Whether the home as an investment is “good” or “bad” can not be decided flat rate. The rating can not be based solely on the level of return, factors such as the availability of money and above all the risk are important criteria for investment decisions.
Basically, the purchase or construction of a property is a relatively secure investment. Even within 20 or 30 years, residential properties rarely lose value drastically. Anyone who additionally carries out necessary repairs and carries out renovations ensures that the value is maintained. In metropolitan areas around or in big cities such as Munich, Stuttgart, Hamburg or similar cities, even an increase in the value of the property and thus increase in the value of the entire property can be expected.

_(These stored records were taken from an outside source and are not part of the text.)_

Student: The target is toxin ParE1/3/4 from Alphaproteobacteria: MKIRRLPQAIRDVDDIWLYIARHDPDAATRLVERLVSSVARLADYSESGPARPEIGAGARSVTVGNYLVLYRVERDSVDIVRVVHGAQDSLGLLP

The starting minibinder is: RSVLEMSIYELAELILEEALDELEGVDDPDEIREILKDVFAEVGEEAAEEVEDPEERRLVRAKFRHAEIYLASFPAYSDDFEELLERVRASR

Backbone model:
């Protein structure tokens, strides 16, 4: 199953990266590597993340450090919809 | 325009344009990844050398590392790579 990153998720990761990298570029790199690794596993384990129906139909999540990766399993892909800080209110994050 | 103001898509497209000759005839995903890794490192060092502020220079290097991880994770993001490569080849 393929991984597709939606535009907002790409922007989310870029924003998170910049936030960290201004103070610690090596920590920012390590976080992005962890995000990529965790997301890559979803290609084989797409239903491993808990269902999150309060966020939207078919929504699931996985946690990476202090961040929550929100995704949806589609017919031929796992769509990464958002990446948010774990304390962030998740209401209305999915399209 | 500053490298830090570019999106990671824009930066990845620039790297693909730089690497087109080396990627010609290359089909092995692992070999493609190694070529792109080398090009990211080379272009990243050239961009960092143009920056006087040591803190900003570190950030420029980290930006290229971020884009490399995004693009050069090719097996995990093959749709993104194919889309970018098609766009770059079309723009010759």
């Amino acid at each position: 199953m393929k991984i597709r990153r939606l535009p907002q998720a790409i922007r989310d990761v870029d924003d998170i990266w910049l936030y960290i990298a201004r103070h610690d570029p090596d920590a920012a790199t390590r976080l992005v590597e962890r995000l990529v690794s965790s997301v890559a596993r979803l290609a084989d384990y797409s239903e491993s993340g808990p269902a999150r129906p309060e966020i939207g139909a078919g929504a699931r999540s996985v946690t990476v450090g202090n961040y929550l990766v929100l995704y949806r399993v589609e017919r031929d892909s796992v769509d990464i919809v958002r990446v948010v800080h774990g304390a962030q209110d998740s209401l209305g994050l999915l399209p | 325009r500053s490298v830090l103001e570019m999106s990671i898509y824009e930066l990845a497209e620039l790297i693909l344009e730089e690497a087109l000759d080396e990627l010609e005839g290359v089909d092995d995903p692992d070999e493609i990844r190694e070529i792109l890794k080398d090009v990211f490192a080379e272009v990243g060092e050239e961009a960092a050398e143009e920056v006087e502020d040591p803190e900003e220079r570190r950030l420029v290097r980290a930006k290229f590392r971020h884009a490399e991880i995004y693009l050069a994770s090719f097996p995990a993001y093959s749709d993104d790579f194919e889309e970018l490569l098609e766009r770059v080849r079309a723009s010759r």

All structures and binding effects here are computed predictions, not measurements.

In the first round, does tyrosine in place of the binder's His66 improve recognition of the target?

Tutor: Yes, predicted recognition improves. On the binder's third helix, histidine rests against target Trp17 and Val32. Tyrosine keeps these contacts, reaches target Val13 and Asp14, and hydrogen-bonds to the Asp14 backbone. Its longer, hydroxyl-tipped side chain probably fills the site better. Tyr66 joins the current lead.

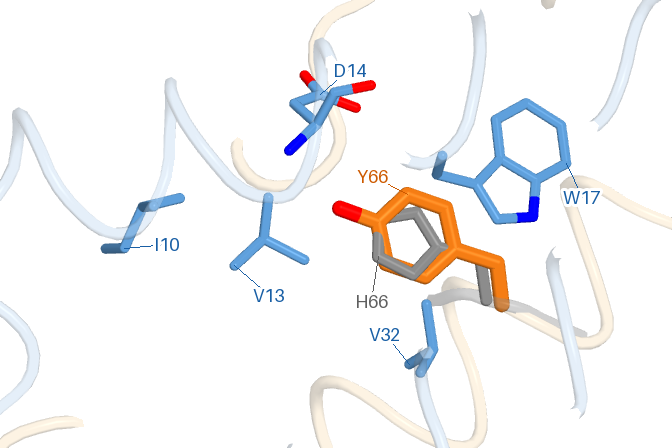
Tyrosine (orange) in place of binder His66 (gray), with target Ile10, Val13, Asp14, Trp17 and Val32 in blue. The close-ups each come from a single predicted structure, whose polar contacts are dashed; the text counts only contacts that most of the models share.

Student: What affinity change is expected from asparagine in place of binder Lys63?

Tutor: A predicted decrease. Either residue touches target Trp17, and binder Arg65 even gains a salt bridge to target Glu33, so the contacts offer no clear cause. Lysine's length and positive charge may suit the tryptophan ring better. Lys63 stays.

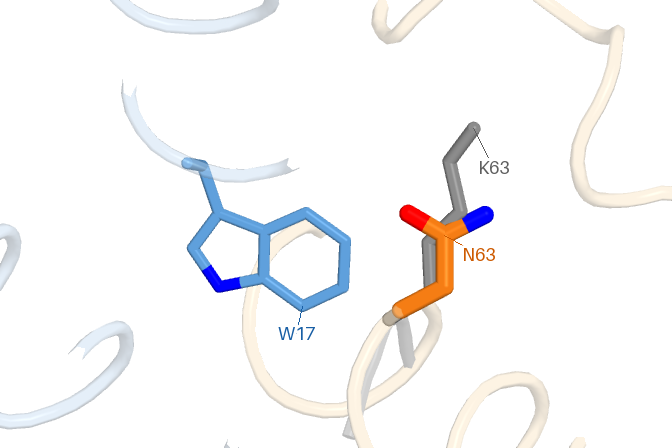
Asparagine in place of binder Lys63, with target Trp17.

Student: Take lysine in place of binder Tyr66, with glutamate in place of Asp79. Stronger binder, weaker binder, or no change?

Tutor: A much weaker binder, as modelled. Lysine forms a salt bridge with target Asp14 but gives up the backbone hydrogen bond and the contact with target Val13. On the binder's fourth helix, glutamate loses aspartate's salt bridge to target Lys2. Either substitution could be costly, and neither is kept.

The disadvantage of this investment
The disadvantage of this investment: the money is not directly available. The sale of the home takes some time, so if you urgently need liquid funds, you may have to take an expensive intermediate loan. In terms of availability, a call money account in this case is certainly the better choice.
The return on the home
Another important point is the return. Those who buy shares usually achieve these by selling them at a higher price than the purchase price. In the real estate sector, things are different. You can rarely sell houses or apartments with an effective profit.

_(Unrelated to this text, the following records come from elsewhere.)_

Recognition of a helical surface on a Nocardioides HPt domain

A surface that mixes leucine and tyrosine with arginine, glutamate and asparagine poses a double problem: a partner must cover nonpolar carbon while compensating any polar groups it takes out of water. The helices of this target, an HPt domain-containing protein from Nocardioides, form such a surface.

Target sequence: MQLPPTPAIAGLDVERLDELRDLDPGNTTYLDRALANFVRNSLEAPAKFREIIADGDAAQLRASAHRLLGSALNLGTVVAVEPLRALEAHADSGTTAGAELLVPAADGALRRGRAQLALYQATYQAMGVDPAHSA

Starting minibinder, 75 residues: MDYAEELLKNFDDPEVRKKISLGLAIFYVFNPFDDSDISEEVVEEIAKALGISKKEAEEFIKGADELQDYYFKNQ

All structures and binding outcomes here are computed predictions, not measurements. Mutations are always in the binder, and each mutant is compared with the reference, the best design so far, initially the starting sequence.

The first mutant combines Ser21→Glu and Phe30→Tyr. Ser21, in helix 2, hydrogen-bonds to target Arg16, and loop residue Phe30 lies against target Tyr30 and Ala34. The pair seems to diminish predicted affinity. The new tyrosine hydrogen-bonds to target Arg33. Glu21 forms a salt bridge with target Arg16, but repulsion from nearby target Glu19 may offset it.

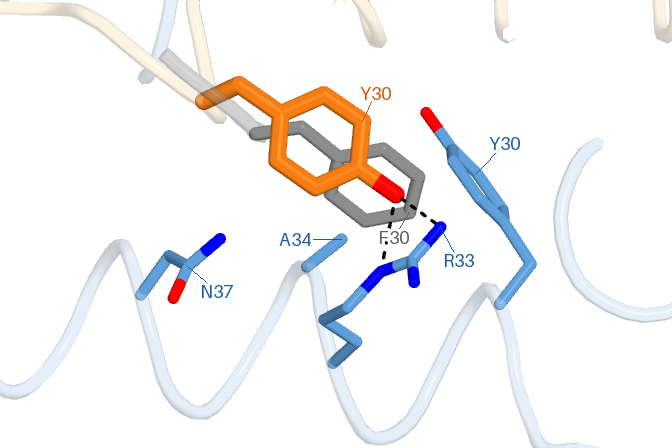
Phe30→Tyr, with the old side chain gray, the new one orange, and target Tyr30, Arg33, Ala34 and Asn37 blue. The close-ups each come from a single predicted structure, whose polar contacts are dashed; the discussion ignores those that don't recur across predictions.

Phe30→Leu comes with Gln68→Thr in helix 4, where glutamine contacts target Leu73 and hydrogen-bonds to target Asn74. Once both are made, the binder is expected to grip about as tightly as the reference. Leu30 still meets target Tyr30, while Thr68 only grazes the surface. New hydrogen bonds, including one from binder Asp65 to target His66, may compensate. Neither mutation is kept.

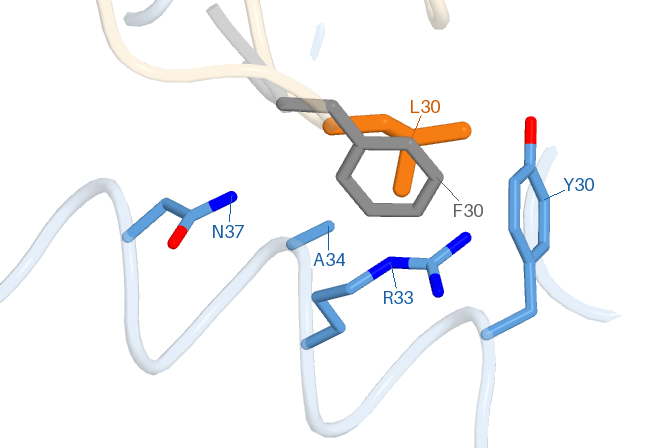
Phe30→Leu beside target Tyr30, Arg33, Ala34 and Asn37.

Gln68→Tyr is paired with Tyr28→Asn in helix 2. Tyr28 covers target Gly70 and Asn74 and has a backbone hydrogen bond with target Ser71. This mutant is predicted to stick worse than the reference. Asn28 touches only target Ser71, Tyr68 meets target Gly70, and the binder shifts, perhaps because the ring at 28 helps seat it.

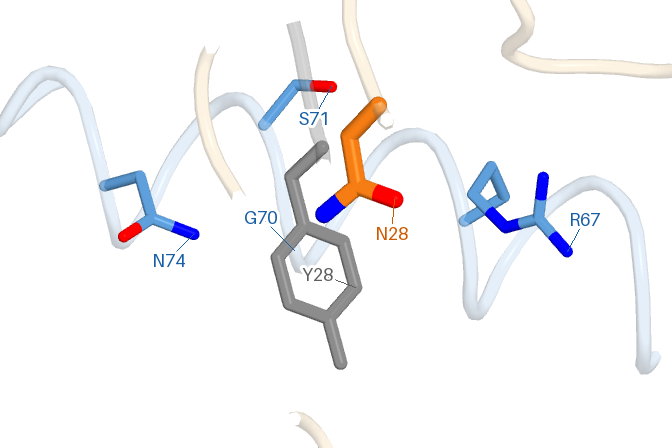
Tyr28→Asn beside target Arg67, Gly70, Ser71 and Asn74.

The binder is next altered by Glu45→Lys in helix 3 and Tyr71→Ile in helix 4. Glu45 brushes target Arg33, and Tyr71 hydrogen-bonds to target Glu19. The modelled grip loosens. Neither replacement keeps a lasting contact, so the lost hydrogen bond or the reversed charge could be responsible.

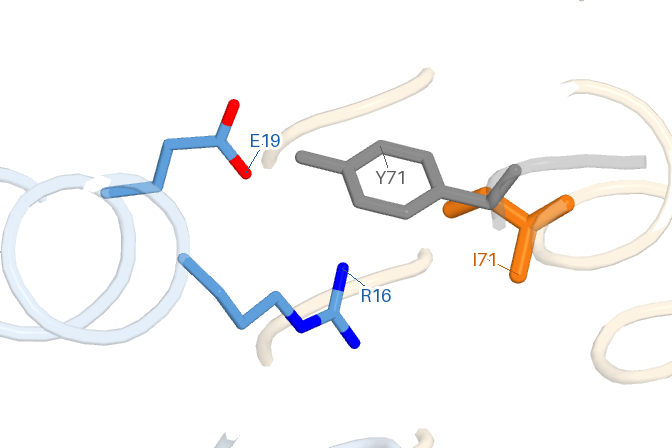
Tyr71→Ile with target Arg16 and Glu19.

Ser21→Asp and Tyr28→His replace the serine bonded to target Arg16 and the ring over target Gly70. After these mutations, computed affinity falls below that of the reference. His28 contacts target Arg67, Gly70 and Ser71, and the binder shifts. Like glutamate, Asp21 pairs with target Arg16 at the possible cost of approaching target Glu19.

The yield arises here by rent payments. In the case of the home of course, you do not take rent, after all, you inhabit the object itself. So you have no return?

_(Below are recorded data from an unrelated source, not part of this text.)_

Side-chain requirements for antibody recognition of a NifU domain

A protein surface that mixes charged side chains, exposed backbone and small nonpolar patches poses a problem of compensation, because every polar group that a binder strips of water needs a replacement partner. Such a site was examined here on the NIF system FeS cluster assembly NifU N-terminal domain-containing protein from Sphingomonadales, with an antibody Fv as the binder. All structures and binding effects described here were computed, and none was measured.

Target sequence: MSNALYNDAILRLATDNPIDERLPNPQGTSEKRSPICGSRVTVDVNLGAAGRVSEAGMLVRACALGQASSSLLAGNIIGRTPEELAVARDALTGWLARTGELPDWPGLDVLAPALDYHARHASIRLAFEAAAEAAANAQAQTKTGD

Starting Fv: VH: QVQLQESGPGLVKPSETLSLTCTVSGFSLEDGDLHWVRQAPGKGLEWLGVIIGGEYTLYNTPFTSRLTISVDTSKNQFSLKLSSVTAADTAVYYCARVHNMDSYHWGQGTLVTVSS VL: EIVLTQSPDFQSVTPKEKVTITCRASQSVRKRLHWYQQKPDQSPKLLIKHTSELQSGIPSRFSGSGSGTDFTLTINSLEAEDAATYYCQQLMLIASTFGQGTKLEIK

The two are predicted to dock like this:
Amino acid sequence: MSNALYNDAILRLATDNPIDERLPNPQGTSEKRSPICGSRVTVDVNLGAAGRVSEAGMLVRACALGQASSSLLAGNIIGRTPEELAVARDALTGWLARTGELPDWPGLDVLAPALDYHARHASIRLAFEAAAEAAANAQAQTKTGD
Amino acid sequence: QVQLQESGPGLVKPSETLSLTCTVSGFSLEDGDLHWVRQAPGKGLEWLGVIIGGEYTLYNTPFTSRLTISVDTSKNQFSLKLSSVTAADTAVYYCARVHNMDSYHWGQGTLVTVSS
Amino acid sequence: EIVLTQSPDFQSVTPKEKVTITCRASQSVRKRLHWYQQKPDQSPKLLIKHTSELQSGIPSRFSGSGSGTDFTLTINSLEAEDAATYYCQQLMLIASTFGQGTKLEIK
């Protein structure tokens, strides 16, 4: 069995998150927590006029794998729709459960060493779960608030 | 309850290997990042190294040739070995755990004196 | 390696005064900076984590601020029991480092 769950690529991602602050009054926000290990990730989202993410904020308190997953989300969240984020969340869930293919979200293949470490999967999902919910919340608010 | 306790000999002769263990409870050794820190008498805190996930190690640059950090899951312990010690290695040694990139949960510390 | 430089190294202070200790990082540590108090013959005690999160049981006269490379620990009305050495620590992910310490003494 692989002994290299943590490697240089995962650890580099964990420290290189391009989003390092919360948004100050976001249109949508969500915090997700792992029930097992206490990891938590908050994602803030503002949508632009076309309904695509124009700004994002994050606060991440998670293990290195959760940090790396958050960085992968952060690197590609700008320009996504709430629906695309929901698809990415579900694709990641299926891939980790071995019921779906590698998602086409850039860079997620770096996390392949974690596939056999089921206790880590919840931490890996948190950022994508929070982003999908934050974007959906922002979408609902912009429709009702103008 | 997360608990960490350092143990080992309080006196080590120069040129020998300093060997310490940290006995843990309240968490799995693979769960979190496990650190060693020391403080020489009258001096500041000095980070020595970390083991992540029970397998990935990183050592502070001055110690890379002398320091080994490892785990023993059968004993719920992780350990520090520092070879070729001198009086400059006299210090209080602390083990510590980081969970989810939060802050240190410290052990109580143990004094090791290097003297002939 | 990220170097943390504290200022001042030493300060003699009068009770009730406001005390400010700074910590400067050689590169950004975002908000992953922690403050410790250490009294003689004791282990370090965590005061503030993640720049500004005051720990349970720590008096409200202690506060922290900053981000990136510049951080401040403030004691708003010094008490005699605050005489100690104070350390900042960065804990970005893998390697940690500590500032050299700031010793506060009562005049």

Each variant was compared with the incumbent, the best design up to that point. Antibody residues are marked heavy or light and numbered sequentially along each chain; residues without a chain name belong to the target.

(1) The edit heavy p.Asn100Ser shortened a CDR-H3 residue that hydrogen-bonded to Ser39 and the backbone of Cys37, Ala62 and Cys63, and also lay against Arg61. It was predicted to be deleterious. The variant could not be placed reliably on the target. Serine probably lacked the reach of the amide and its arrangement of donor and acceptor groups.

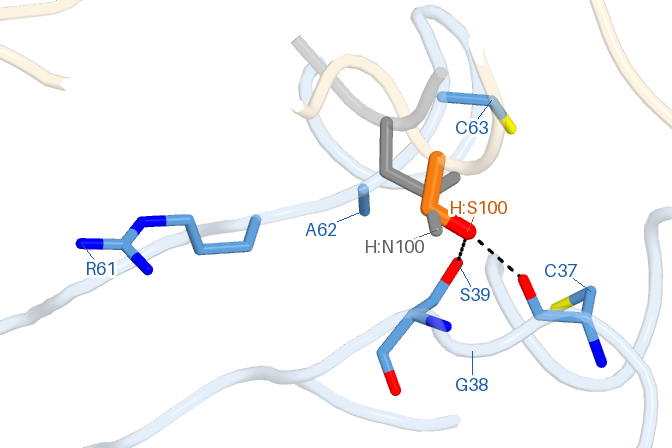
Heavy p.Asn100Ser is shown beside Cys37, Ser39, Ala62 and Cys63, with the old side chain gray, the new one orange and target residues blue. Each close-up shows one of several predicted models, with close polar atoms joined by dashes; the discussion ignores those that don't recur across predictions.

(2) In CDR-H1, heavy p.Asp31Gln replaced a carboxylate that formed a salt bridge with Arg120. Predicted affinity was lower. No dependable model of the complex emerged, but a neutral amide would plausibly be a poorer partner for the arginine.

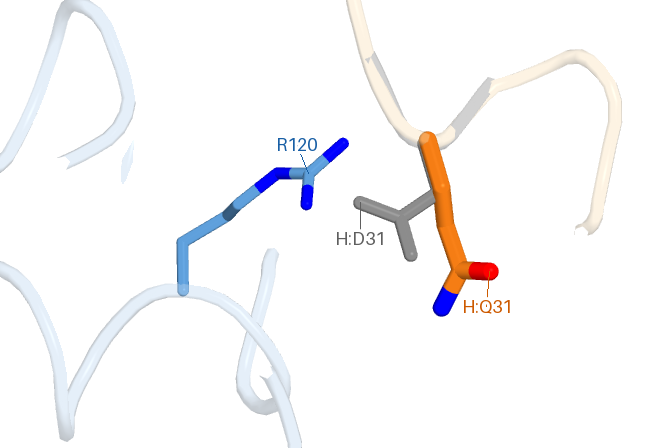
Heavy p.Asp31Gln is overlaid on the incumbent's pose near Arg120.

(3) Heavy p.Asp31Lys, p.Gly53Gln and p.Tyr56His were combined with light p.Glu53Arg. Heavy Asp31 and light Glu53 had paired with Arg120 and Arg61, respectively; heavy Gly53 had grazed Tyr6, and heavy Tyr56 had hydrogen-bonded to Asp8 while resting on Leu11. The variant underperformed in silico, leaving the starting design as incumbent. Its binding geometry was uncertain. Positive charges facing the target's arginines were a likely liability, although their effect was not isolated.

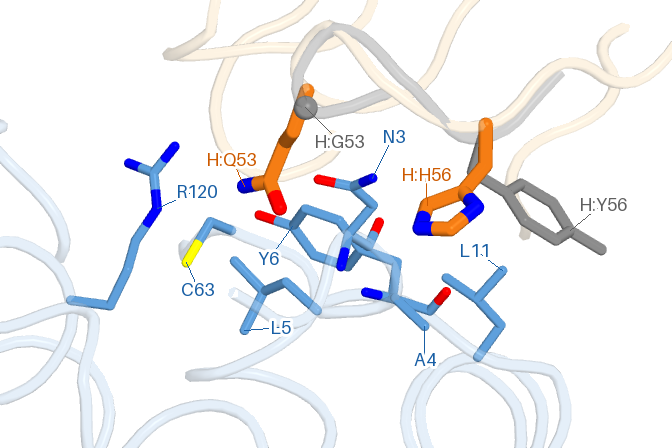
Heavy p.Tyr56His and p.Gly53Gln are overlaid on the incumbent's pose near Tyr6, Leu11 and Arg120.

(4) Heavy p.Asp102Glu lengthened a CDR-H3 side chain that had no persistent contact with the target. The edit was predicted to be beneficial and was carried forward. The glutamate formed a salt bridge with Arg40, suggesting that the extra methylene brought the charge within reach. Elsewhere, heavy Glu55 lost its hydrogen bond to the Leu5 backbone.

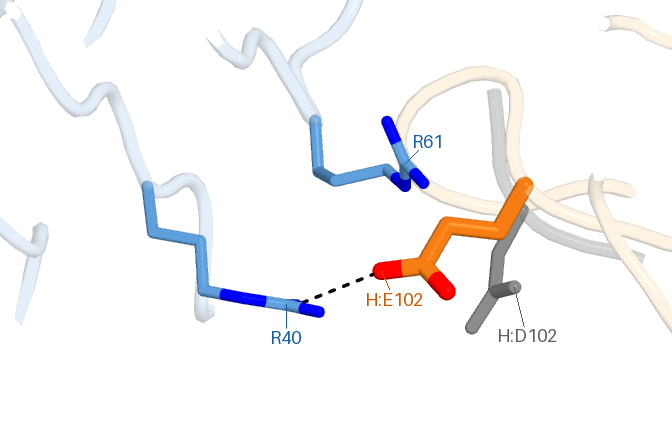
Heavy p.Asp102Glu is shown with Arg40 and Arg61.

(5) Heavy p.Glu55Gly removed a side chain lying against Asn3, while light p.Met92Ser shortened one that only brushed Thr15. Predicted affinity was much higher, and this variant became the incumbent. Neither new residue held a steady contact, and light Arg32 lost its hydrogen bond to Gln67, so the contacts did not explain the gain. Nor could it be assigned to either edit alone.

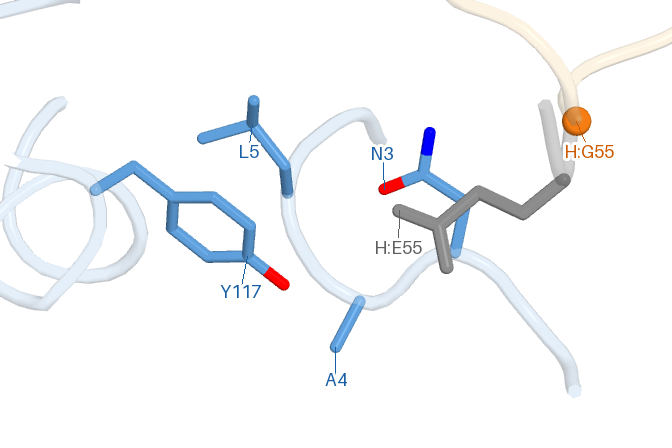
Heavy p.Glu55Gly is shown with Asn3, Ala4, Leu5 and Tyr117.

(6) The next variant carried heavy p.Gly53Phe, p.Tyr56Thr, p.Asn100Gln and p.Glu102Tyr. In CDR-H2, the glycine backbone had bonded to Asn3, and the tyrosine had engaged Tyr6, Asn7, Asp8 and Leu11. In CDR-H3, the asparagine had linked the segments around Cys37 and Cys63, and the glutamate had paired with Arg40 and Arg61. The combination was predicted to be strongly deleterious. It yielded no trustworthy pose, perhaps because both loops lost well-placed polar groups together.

Just because you have no rental income does not mean that your house will not bring you any money. From now on, you do not have to pay yourself anymore. Exactly these accrued rent payments are now your return.
Invoice based on a practical example
You buy a house worth 500,000 euros with 150 square meters of living space and finance your property without credit. Look now on the internet for the rent index, for example, you realize that the square meter costs in your neighborhood 10 euros. As a result, almost 1,500 euros per month are avoided. That you would never rent an apartment of 150 square meters is irrelevant to the calculation of your return. Calculated annually take 18,000 euros, which corresponds to an investment of 500,000 euros, a return of 3.6 percent.
It should be mentioned that this is a very simplified calculation. Of course, you would need to include potential brokerage costs, the depreciation of your home over time, or lending rates.
One main reason to invest in real estate is inflation. This may also be regarded as a return. Let’s say you have 20,000 euros. You can buy exactly one car from it. But now you want to buy some new tires that cost 2,000 euros. Consequently, you invest your money at an interest rate of 10 percent. After a year, you have 22,000 euros in the account. However, since inflation was a staggering 20 percent, the car now costs 24,000 euros and the tires 2,400 euros.
Suppose you buy a small apartment for this 20,000 euros. Within one year, this suffers no loss of value. The inflation is again 20 percent. Now you can easily sell your apartment for 24,000 euros. Although you did not make a profit in this case, you kept your money safe from inflation.
So we can state that the home is a low-risk and relatively inflation-proof investment. In return, the return is generally lower than for investments in the stock market. But when you buy or build a house, you are not just investing in real assets. The emotional connection can not outweigh any money in the world, you should always keep this in mind.